SecFilingDex

Learn / f-1

What is an F-1 filing?

F-1 is the SEC initial registration statement filed by foreign private issuers — non-U.S. companies registering shares for public sale in the U.S. for the first time. It is the foreign-issuer equivalent of the S-1, adapted to accommodate IFRS or home-country GAAP financial statements and home-country governance practices.

Last updated: 2026-05-16. Source: SEC EDGAR.

Who files an F-1, and when

An F-1 is filed under the Securities Act of 1933 by a foreign private issuer (FPI) registering an offering of securities for the first time in the United States. "First time" is the key word: subsequent primary offerings by the same FPI typically use F-3 (analogous to S-3), which permits incorporation by reference to the issuer's ongoing 20-F annual reports.

F-1 filings cluster around IPOs of large non-U.S. companies seeking U.S. exchange listings — companies like Alibaba (2014), Tencent Music (2018), and Arm Holdings (2023).

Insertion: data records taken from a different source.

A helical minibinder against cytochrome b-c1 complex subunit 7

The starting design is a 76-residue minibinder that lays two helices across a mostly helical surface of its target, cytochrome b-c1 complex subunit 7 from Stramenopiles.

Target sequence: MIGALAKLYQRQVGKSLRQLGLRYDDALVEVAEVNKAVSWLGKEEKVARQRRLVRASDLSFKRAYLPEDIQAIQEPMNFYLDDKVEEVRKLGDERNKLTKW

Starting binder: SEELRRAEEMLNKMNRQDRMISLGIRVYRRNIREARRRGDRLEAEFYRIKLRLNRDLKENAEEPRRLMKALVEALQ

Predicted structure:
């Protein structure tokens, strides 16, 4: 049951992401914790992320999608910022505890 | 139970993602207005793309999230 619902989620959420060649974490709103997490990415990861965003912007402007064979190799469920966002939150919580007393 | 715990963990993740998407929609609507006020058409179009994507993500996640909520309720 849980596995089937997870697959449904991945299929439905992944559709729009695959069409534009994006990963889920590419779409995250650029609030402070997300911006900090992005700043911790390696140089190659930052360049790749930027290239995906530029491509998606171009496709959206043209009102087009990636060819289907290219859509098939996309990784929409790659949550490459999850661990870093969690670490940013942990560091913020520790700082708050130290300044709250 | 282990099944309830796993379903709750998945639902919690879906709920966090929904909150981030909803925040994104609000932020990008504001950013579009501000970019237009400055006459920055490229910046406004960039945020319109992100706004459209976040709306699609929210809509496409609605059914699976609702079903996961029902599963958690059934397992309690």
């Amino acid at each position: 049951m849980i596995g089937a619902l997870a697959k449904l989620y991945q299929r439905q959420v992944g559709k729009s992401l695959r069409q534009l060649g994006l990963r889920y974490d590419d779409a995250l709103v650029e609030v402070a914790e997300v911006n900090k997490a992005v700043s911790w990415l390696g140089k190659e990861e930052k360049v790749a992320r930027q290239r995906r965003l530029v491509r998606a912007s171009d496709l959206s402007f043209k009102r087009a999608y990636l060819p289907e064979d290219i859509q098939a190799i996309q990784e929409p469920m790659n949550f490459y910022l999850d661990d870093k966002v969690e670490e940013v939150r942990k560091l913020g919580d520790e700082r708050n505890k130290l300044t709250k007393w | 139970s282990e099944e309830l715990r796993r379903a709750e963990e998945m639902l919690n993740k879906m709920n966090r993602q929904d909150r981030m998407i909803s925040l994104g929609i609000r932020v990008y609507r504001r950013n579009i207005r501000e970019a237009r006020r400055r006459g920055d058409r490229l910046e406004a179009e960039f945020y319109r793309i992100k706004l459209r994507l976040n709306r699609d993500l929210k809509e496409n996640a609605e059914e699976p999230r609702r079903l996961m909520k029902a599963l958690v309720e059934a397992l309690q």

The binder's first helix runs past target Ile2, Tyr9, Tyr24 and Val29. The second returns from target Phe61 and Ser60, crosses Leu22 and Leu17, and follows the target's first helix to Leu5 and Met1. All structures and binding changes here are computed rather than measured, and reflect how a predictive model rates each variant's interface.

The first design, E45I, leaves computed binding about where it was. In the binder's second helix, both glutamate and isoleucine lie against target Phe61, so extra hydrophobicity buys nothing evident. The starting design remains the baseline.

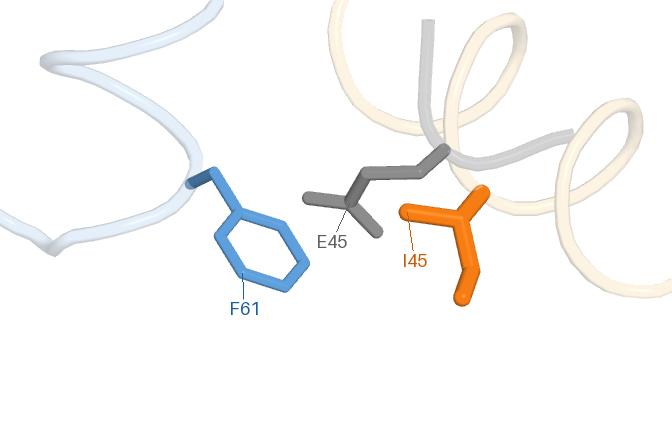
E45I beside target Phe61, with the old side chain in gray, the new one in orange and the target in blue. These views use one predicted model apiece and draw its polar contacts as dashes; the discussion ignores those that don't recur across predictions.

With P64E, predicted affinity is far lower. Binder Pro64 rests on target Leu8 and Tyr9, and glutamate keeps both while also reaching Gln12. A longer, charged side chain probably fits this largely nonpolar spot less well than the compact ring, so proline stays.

The filing is the public document investors read to evaluate the offering during the roadshow period.

What's inside an F-1

The F-1 prospectus is structured similarly to an S-1 but with foreign-issuer adaptations:

  • Risk Factors — including foreign-issuer-specific risks (currency, political, regulatory regime, controlled-company structure, dual-class share governance).
  • MD&A in IFRS or home GAAP — financials may be in International Financial Reporting Standards or home-country GAAP. U.S.-GAAP reconciliation has not been required since 2007 for IFRS filers.
  • Description of share capital — class structure, voting rights, transfer restrictions, depository receipt mechanics (ADR ratio if applicable).
  • Material agreements — concession agreements, government contracts, key customer contracts, controlled-company arrangements.
  • Underwriting — same content as S-1: book-running managers, lock-up periods, greenshoe option, allocation method.

F-1 amendments and the registration process

The initial F-1 is followed by one or more amendments (F-1/A) as the SEC staff issues comments and the issuer responds. Pricing-period amendments contain the final share-count, price-range, and selling-shareholder disclosures. The final F-1/A immediately before effectiveness is typically the document underwriters use for the final marketing push.

Once the SEC declares the F-1 effective, the issuer files the final prospectus (424B form), the shares price, and trading commences. The F-1 itself is the durable public record — every fact in the final prospectus traces back to an F-1 or F-1/A.

Our view

F-1s are read most carefully by professionals who already know what they're looking for: governance carve-outs, controlled-company arrangements, dual-class share structures, and the specific home-country regulatory regime the issuer is filing from. Retail readers should skim the risk-factor section twice and ignore the 200-page MD&A unless they have the time to compare it line-by-line against home-country audited filings. The single most-mispriced foreign-IPO risk in the historical record has been governance, not accounting.

Related

Sister-property applied analysis

SecFilingDex catalogs the filings. For applied analysis on the same SEC corpus — narrowed to tracked superinvestors with framework + POV — see the sister site:

Glossary

F-1
Initial registration statement under the Securities Act of 1933 filed by a foreign private issuer registering an offering of securities in the U.S. for the first time. The foreign-issuer equivalent of the S-1.
F-1/A
Amendment to a previously filed F-1. Multiple amendments are typical during the SEC review process, addressing staff comments and updating offering terms as the IPO process progresses.
Foreign Private Issuer (FPI)
A non-U.S. company that does not meet the SEC's definition of a U.S. domestic issuer. Eligibility allows use of foreign-issuer-specific forms (F-1, F-3, F-4, 20-F, 6-K) rather than U.S.-domestic forms (S-1, S-3, S-4, 10-K, 10-Q).
F-3
Short-form registration statement available to FPIs that have been reporting under the Exchange Act for at least 12 months. Permits incorporation by reference to ongoing 20-F filings. The foreign-issuer counterpart to S-3.
ADR
American Depositary Receipt. A U.S.-issued security representing shares of a foreign company held on deposit at a U.S. bank. Many F-1 offerings are of ADRs rather than ordinary shares; the F-6 form registers the depository facility itself.